The Gist: Raquel (Clara Galle) is a senior in high school with a knack for writing, but she lacks the confidence to let anyone read it. This is an important detail, because it renders her something more than just an empty head hovering over a roiling pot of hormones that boils for the slab of meat who lives next door: Ares (Julio Pena), as in the God of War, a real son of the rich who lives in a mansion and works out like mad and apparently walks around with his butt out often enough to merit us seeing it in the film’s opening moments. IF ONLY RAQUEL COULD SEE THAT BUTT. She sees everything else, stalking his Insta and such and saving all the photos on her hard drive, and staring at him from under the bleachers as he does shirtless workouts at futbol practice, and following him to the cemetery on a rainy day. Real healthy obsession you got there, Raquel. Might wanna see someone about that.

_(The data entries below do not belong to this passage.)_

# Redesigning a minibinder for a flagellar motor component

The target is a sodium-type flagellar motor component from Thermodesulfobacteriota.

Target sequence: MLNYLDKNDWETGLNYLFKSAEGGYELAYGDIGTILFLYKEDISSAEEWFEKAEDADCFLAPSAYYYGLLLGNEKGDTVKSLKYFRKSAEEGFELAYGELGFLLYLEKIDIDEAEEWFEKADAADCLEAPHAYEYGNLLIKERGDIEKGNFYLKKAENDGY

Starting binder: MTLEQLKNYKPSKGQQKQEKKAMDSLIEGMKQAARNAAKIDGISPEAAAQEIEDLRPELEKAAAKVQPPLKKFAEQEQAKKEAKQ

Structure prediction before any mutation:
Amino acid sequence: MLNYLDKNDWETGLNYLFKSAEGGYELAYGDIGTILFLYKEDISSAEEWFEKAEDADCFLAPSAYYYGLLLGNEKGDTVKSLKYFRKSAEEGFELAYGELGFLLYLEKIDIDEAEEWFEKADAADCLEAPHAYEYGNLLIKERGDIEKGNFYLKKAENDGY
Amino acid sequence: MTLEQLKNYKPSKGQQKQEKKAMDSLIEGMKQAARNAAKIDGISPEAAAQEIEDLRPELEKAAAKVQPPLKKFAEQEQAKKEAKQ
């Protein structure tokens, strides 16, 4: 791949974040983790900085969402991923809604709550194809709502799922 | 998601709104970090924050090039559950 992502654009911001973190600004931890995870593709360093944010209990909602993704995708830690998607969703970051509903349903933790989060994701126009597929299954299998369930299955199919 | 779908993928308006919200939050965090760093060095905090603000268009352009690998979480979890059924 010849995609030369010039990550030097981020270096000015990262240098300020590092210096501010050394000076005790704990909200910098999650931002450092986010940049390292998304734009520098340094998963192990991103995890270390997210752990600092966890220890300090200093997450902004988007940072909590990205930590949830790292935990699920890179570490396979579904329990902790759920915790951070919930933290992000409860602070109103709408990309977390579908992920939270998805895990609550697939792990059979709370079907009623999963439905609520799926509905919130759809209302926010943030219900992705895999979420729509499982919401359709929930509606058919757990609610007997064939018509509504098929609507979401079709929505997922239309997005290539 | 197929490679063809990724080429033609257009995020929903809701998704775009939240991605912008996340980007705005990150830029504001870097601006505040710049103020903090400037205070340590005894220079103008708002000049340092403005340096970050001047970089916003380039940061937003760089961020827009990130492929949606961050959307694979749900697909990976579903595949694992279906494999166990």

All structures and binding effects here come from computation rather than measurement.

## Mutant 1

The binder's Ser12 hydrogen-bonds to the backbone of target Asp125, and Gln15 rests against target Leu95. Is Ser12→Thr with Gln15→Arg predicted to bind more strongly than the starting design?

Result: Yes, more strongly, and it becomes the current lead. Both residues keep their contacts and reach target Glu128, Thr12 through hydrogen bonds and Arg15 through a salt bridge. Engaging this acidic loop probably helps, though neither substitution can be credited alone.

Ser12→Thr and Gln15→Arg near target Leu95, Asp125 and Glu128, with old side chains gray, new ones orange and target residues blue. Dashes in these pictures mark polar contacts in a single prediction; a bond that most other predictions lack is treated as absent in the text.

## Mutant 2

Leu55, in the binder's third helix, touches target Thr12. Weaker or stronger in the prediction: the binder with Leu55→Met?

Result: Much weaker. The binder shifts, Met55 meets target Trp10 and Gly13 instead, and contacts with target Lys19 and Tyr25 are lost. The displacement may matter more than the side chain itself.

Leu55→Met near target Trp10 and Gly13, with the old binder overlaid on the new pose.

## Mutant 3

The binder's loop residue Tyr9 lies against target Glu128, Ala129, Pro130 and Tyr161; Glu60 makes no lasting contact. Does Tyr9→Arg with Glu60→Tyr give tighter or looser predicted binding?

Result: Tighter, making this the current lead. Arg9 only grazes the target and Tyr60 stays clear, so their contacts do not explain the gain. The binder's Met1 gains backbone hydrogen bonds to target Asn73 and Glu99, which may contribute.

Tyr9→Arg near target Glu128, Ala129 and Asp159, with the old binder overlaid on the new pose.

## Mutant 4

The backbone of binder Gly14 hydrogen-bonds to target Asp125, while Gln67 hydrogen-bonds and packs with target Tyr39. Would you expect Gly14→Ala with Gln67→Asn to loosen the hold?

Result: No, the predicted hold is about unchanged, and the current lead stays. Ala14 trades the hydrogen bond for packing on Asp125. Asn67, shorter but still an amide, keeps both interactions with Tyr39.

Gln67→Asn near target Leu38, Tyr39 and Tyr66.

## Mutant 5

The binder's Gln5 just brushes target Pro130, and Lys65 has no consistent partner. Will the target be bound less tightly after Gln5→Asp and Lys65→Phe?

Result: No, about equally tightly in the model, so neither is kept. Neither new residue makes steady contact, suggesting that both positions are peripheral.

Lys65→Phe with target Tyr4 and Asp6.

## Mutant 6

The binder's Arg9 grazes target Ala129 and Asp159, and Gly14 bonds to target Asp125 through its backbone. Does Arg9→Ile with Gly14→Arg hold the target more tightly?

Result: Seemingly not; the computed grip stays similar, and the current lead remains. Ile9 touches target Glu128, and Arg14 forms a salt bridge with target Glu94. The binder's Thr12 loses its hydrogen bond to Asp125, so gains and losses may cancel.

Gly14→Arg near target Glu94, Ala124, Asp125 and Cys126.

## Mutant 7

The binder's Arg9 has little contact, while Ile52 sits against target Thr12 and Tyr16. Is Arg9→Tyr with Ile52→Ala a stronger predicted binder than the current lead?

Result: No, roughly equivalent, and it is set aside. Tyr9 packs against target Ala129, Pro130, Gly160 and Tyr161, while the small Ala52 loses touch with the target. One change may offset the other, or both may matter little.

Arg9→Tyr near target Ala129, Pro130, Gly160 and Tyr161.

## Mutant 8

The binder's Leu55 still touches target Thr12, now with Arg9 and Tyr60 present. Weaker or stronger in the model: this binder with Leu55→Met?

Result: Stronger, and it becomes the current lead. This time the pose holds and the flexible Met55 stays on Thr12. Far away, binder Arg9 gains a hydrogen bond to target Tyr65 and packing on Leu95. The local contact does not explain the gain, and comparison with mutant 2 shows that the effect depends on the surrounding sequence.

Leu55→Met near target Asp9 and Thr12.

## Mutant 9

But guess what? He knows. Ares is well aware that she lusts after him like a horndog to another dog. There’s a convoluted contrivance where he steals her wifi and they have a heated exchange, and then he confronts her after the cemetery stalkery. It’s worth noting that Ares has rammed (get it?) many ewes in his short existence, and his brothers Apolo (Hugo Arbues) and Artemis (Eric Masip) – somebody stop their parents from having another boy and naming him Argo – and their family handler Sofia (Rachel Lascar) enable his womanizing. So he sees Raquel as another conquest, and cruelly/teasingly calls her “witch.” All is fair in war and love, y’know.

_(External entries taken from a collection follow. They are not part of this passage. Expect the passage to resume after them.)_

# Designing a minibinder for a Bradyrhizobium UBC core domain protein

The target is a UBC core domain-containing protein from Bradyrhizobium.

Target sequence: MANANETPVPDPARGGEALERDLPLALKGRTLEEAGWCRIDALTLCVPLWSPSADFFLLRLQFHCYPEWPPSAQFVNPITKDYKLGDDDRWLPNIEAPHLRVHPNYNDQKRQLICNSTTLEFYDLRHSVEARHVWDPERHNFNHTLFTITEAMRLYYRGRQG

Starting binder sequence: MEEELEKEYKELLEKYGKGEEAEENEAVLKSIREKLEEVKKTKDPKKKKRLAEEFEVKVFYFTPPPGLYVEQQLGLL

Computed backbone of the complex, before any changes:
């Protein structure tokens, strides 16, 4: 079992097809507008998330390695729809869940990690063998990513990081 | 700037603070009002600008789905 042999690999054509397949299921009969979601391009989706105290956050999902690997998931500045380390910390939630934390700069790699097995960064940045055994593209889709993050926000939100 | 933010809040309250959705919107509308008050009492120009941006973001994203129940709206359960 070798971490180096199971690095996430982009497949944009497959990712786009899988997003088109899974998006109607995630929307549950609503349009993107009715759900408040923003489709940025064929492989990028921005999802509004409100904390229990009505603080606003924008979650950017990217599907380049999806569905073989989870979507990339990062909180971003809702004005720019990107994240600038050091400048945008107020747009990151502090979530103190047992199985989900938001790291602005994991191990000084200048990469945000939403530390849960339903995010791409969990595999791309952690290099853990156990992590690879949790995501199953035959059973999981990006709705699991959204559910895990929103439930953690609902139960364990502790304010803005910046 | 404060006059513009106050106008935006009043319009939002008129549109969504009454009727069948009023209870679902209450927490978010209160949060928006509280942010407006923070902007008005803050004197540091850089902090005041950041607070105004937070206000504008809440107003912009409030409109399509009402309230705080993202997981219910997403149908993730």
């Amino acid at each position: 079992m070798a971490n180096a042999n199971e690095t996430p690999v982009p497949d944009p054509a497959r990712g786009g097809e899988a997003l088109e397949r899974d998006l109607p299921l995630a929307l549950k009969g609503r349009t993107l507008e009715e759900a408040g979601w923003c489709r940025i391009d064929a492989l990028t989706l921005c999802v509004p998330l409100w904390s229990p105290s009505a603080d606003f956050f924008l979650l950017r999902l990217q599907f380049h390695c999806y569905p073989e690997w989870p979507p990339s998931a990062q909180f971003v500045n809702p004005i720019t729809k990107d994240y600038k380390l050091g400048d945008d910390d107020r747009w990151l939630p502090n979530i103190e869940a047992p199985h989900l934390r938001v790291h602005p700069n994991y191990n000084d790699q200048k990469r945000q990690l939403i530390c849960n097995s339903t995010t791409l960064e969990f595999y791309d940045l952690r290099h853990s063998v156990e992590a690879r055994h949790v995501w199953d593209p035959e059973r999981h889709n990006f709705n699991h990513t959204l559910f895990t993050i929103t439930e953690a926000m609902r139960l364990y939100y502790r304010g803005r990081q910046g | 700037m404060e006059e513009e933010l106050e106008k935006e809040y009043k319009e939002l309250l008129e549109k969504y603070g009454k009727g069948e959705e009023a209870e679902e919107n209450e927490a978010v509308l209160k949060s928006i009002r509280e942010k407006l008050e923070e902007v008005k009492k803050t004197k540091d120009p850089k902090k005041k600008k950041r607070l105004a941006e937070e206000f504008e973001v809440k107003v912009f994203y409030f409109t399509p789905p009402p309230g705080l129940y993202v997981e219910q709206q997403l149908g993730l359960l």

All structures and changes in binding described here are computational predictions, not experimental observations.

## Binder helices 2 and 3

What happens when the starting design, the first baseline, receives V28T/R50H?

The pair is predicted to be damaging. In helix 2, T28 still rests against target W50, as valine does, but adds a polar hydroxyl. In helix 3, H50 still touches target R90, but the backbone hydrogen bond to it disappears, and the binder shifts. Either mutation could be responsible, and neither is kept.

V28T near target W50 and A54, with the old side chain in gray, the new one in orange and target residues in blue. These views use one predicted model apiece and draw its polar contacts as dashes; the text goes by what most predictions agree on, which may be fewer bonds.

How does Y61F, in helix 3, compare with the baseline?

So Ares teases bookish Raquel until her inner Aphrodite emerges, then leaves her dangling. But she’s no mouse in the library. She stands up for herself until he puts his mouth on her and then she puddles on the floor right there in front of us. Then she reciprocates the tease and, before you know it, smash-o-rama, right there on his pool table. Raquel has a couple of friends, Daniela (Natalia Azahara), a party-hardy type, and Yoshi (Guillermo Lasheras), a lanky fella who wishes their friendship wasn’t so damn platonic. Soon enough, it may come to pass that the god walking here on the earth might have actual feelings, and the quiet writer girl may have enough substance within her to inspire him to share them. But as the wise man once said, IF ONLY IT WERE SO SIMPLE.

Through My Window (2022)
Photo: Netflix

What Movies Will It Remind You Of?: For a minute, the interactions between Ares and Raquel are so creepy and contentious, one wonders if this is a riff on the ol’ I-was-engaged-to-a-serial-killer plot, or if Ares is secretly a Twilight vampire or some such ancient immortal being. But what it boils down to is a generic Nicolas Sparks romance, albeit angst-ridden like Bella ‘n’ Edward were, and with HEAPS and HEAPS of rutting in it, like Christian and Anastasia, sans the ballgags and such.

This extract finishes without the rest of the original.